What you need to do: Tell how many lines in the records contain the word "near"; the number alone is the answer.

= Beginning of Section =

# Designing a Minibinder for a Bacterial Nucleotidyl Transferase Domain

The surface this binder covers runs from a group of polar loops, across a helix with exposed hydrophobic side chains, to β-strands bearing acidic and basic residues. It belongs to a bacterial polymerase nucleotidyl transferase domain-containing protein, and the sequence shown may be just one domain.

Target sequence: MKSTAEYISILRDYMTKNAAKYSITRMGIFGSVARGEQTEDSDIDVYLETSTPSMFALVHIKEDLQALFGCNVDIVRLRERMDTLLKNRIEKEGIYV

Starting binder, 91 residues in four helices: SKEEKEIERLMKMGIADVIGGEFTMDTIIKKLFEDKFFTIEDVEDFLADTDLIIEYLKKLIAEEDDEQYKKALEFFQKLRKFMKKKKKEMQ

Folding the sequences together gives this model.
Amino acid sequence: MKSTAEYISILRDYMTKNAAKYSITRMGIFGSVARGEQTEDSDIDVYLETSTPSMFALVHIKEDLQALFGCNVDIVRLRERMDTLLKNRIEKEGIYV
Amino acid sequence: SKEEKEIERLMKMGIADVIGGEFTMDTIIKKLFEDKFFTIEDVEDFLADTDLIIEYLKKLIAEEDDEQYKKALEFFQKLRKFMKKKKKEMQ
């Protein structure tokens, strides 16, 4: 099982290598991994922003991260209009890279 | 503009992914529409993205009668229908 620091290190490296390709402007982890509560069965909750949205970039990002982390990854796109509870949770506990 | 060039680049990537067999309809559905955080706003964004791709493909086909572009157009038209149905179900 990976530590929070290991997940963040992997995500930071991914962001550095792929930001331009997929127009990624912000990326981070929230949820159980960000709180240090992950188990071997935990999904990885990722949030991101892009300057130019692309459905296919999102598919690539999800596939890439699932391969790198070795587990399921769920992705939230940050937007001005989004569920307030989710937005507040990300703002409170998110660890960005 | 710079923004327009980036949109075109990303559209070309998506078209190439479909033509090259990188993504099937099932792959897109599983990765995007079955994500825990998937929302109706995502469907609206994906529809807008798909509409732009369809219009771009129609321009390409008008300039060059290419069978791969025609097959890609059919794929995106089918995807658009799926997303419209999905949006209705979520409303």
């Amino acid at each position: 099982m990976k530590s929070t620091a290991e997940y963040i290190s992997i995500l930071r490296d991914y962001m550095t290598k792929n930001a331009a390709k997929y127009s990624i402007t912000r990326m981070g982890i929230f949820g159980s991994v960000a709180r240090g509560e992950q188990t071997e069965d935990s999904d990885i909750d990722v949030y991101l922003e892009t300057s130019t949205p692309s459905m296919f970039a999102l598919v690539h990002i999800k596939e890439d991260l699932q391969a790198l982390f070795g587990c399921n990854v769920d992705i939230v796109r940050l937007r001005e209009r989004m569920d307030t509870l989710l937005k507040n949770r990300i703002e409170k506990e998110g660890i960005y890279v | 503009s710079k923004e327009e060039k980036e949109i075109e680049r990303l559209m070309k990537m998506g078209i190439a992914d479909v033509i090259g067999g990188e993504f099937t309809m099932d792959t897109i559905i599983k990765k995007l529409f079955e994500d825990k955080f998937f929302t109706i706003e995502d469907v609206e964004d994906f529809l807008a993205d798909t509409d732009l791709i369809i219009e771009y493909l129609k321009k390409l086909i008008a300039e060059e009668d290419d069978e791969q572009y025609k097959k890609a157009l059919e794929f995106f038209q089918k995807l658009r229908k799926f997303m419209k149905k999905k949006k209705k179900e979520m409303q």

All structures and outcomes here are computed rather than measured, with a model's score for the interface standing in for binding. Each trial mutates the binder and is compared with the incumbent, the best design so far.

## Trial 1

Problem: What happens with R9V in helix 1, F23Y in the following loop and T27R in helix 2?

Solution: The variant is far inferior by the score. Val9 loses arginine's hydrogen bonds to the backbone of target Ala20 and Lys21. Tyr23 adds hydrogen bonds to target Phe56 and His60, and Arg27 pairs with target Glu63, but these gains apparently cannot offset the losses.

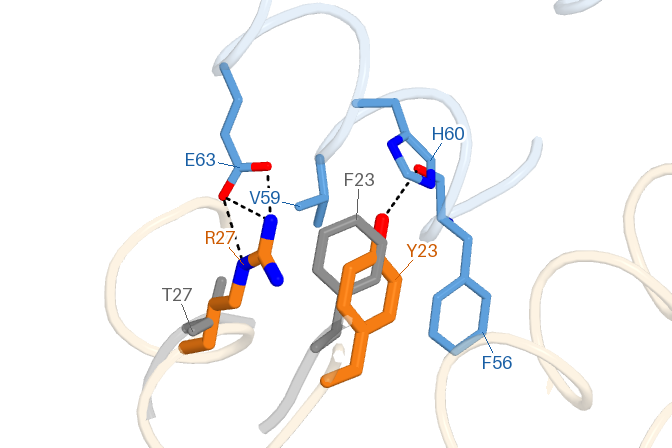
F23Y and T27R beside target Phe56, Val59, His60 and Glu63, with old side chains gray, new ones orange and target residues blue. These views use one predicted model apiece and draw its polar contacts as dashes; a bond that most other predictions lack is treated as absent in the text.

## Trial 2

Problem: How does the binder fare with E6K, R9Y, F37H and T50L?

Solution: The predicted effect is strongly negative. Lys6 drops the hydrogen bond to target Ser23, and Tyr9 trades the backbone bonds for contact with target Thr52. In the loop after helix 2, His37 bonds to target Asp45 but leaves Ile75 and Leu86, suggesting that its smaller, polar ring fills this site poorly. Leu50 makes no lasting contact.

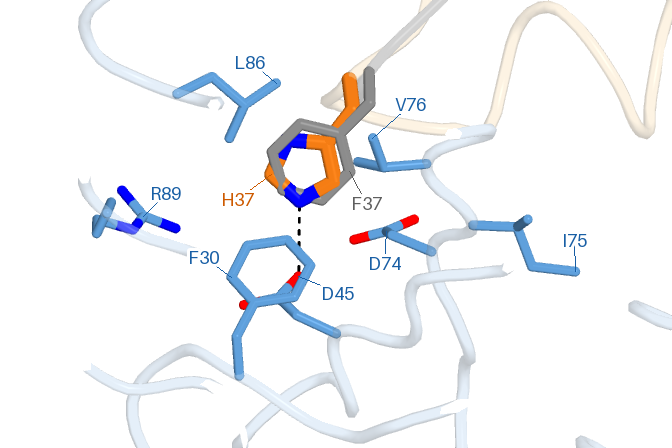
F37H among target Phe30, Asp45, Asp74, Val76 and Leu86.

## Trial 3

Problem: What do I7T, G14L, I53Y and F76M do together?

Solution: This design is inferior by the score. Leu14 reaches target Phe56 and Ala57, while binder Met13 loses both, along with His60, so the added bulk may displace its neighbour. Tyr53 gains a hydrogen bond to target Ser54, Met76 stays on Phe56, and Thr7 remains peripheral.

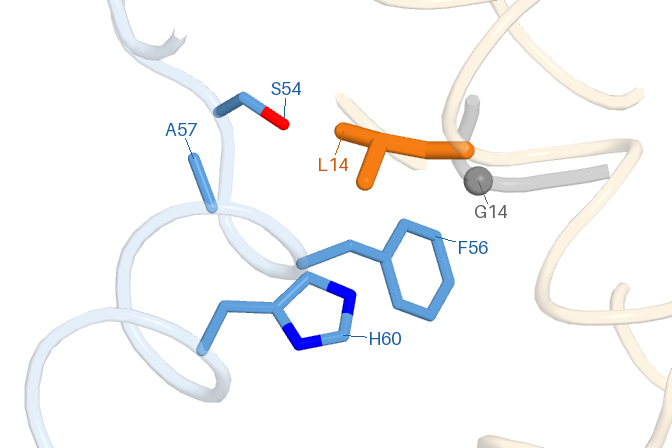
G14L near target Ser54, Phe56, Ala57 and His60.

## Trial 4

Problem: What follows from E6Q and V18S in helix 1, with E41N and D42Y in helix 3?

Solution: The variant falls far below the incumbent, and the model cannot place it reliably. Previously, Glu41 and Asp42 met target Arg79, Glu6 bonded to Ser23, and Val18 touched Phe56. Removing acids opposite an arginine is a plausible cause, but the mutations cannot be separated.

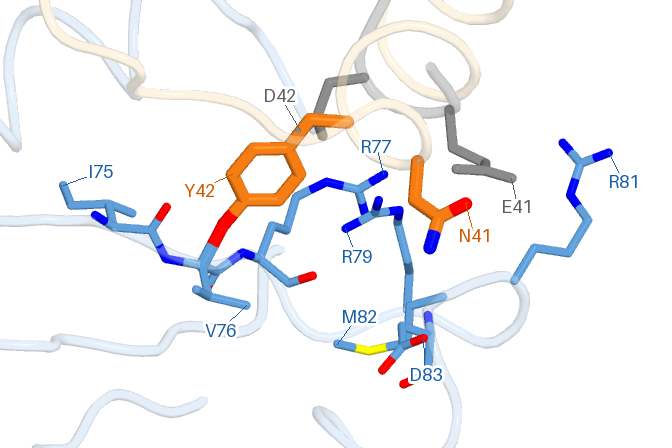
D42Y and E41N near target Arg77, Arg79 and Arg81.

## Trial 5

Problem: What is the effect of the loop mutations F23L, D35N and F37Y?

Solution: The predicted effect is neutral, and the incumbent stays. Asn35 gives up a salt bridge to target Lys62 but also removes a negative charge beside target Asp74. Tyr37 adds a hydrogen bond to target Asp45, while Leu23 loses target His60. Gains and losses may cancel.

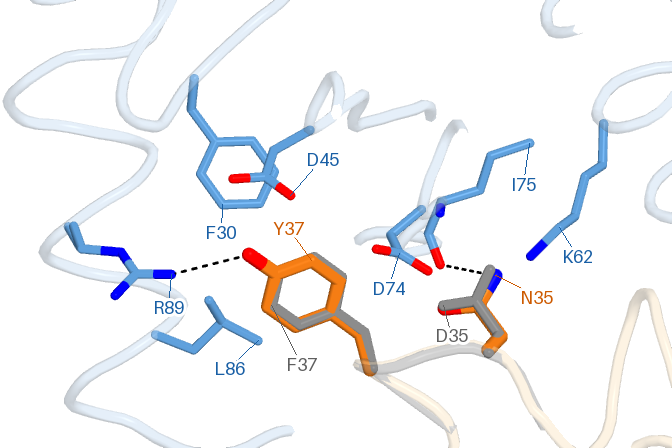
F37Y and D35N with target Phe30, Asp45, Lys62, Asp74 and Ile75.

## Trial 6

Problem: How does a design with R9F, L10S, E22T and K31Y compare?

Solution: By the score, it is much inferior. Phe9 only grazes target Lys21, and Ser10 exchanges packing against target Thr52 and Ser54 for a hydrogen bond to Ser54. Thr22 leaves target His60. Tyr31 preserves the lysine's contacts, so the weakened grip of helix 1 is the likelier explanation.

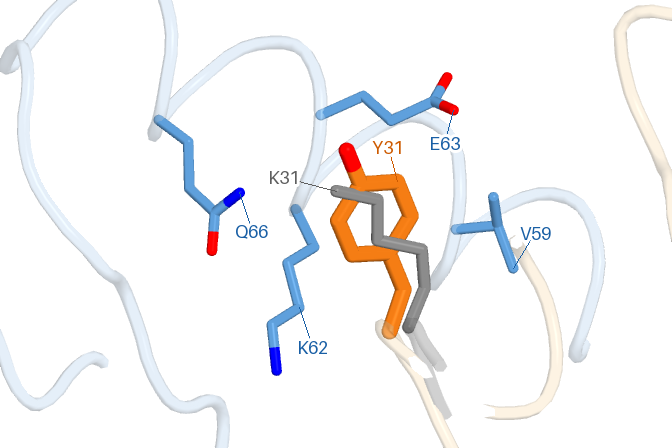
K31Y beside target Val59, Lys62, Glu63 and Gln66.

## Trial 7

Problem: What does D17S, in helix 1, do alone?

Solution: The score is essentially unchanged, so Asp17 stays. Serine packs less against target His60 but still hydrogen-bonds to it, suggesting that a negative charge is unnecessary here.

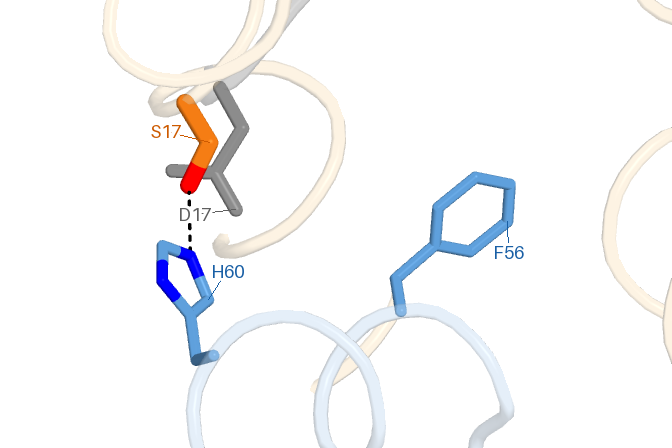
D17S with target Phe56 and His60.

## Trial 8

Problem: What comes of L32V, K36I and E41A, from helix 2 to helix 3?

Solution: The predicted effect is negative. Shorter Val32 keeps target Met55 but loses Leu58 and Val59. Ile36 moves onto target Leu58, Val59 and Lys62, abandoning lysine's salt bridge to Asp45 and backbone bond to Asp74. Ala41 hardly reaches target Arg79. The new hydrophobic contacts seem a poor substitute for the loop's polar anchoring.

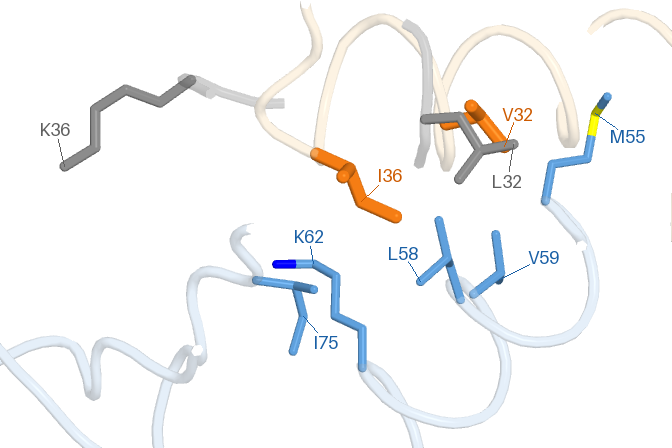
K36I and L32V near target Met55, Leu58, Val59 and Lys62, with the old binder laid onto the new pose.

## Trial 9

= End of Section =

Answer space: 3